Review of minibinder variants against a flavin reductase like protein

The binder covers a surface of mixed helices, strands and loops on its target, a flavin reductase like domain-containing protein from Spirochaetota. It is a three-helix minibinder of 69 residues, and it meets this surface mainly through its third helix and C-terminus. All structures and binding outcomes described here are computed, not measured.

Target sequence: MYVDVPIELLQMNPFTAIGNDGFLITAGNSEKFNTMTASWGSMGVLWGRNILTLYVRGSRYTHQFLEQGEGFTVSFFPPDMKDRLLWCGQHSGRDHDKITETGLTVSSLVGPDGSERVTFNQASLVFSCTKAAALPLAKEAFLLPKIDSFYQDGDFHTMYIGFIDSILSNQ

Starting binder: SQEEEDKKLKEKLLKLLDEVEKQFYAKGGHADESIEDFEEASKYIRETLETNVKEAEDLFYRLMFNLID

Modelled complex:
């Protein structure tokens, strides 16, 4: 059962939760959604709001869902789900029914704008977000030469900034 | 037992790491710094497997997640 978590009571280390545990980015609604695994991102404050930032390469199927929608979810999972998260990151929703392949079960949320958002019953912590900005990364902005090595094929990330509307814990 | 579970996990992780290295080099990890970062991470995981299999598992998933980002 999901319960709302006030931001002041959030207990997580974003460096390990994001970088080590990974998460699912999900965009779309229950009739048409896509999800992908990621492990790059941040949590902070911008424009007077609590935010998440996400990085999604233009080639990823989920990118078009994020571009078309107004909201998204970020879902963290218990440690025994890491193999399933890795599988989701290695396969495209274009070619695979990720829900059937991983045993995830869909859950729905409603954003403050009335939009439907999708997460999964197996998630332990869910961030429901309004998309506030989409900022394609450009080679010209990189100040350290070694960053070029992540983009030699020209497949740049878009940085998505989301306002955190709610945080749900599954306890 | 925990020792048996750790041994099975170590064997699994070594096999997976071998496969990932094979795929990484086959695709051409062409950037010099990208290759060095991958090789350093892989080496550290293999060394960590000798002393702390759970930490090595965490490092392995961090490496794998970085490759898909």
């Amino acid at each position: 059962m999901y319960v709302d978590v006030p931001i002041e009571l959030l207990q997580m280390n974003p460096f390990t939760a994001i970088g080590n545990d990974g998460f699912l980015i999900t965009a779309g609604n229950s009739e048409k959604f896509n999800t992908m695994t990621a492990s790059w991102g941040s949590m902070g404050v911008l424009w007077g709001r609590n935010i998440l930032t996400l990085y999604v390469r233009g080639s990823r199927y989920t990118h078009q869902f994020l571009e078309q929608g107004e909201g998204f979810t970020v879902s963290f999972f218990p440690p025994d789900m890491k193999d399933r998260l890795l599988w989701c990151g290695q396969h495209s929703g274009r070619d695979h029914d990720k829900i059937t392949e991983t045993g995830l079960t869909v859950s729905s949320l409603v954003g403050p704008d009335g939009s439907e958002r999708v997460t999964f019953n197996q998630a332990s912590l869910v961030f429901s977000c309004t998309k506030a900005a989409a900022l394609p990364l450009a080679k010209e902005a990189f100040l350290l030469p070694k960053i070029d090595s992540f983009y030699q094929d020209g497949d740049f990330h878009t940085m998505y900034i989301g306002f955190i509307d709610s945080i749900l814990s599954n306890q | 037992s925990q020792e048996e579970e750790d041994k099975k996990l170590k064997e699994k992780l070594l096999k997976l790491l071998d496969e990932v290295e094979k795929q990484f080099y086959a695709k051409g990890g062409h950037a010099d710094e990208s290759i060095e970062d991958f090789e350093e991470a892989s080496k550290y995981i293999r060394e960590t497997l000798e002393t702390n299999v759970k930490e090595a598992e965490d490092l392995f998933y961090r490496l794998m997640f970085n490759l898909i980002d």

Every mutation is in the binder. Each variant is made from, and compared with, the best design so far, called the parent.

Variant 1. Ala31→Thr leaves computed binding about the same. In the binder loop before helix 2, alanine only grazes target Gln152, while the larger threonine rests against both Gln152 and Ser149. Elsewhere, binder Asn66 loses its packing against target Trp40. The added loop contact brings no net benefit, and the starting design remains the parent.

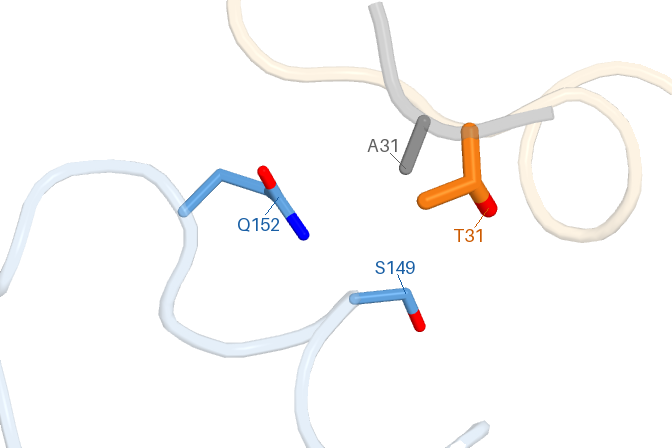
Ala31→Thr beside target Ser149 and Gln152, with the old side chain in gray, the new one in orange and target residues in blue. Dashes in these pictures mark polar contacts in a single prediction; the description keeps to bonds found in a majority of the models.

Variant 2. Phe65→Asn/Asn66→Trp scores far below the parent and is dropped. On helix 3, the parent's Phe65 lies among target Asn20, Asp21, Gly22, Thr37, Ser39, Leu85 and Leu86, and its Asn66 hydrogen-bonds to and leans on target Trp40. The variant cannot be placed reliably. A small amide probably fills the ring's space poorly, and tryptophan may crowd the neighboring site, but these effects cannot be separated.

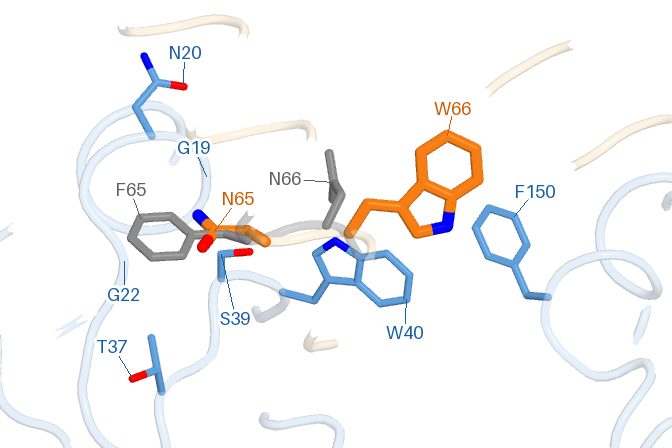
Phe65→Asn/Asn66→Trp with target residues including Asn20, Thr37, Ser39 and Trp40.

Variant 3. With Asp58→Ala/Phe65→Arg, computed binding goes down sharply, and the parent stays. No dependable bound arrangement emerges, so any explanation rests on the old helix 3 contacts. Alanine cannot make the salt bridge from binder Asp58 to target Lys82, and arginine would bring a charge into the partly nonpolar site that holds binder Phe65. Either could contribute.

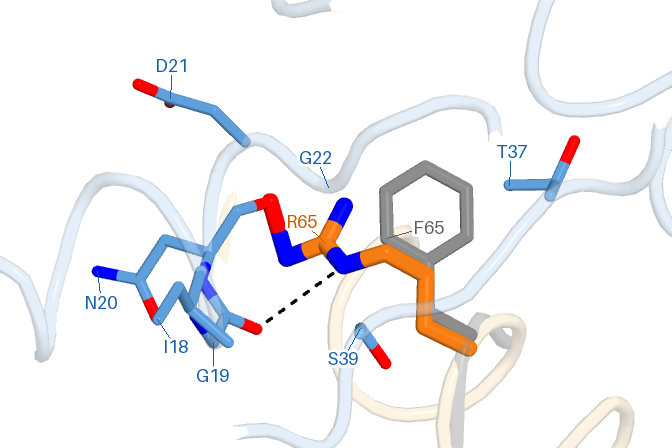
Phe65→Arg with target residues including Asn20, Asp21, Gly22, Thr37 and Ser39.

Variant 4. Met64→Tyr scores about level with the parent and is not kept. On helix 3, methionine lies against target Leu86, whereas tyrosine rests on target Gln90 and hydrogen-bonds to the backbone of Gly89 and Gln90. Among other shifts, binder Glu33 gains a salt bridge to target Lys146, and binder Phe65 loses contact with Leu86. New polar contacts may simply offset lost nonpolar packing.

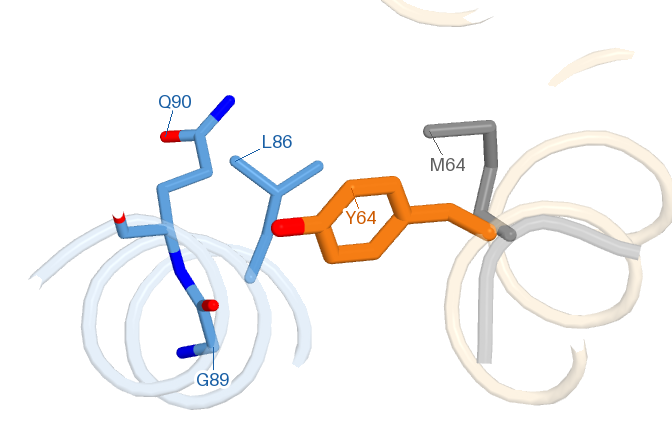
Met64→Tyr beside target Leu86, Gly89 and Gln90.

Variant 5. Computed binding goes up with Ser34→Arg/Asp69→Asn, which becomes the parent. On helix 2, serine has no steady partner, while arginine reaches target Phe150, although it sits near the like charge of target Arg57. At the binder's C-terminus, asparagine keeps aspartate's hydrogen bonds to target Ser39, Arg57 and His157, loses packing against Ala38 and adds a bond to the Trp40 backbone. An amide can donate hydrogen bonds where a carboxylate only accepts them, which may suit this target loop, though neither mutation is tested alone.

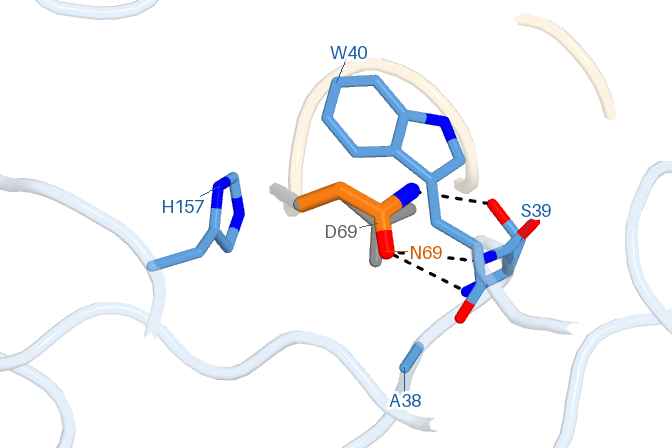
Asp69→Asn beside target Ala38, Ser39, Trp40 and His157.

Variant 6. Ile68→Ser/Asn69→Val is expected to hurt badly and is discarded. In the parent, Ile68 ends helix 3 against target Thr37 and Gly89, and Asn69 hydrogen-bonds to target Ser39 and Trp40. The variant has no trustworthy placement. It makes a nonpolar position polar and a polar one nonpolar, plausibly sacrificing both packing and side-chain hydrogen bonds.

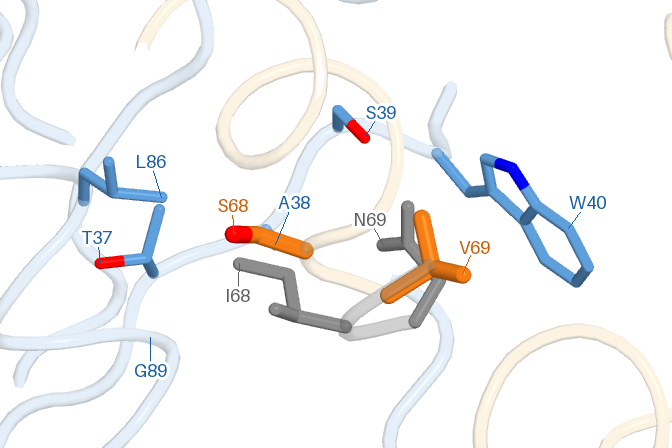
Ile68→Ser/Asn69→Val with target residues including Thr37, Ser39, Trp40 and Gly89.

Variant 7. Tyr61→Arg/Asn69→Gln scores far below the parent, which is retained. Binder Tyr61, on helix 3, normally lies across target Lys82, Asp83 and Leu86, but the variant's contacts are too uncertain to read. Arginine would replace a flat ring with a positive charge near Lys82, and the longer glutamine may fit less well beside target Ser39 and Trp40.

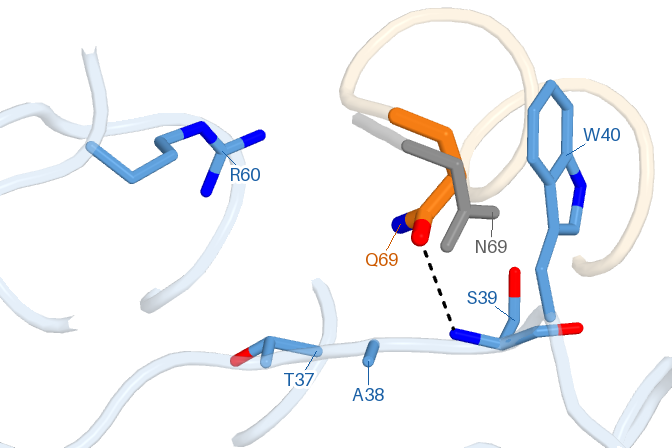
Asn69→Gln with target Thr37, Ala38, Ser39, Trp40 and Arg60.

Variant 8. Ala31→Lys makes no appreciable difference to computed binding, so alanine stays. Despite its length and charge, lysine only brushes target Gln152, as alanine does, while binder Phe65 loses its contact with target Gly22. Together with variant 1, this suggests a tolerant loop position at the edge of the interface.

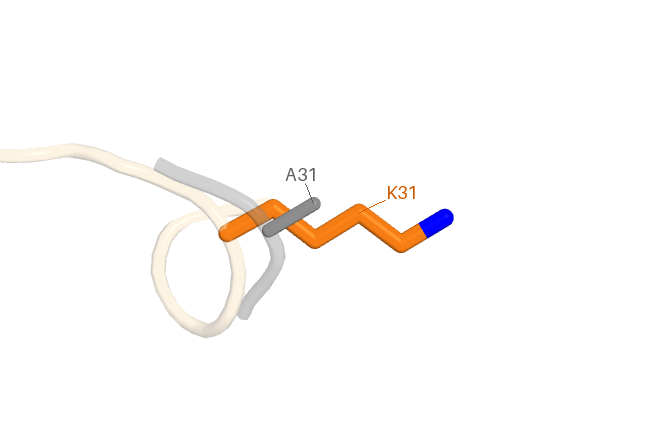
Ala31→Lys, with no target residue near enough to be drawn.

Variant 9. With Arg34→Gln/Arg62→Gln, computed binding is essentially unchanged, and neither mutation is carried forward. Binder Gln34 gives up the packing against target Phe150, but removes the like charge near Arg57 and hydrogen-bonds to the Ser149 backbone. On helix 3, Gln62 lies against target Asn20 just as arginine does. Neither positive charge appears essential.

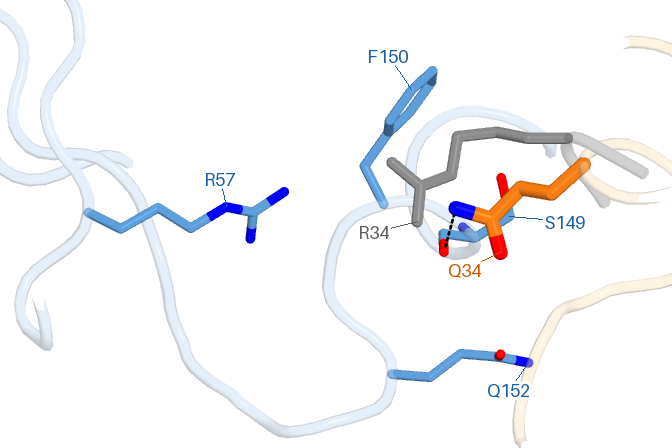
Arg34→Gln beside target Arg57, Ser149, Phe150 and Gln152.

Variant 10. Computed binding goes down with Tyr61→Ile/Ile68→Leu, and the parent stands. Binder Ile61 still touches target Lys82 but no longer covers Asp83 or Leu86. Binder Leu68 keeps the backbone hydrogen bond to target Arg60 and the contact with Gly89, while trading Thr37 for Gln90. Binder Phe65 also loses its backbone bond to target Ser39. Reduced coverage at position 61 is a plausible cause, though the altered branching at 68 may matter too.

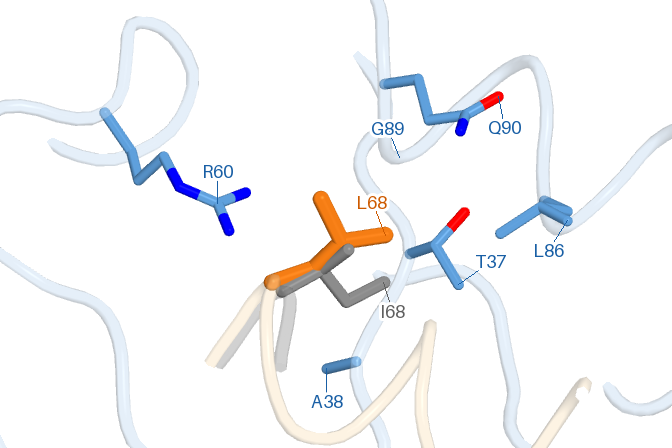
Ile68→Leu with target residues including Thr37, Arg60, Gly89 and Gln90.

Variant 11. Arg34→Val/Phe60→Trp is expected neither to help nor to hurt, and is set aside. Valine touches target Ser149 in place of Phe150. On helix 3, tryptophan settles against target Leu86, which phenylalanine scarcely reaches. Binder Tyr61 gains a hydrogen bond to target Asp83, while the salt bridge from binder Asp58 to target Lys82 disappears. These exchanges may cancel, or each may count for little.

● **WHAT IS REQUIRED**
The answer must consist of every line from the entries that holds the string "minibinder".

● **RESULT OF THE TASK**
Review of minibinder variants against a flavin reductase like protein
The binder covers a surface of mixed helices, strands and loops on its target, a flavin reductase like domain-containing protein from Spirochaetota. It is a three-helix minibinder of 69 residues, and it meets this surface mainly through its third helix and C-terminus. All structures and binding outcomes described here are computed, not measured.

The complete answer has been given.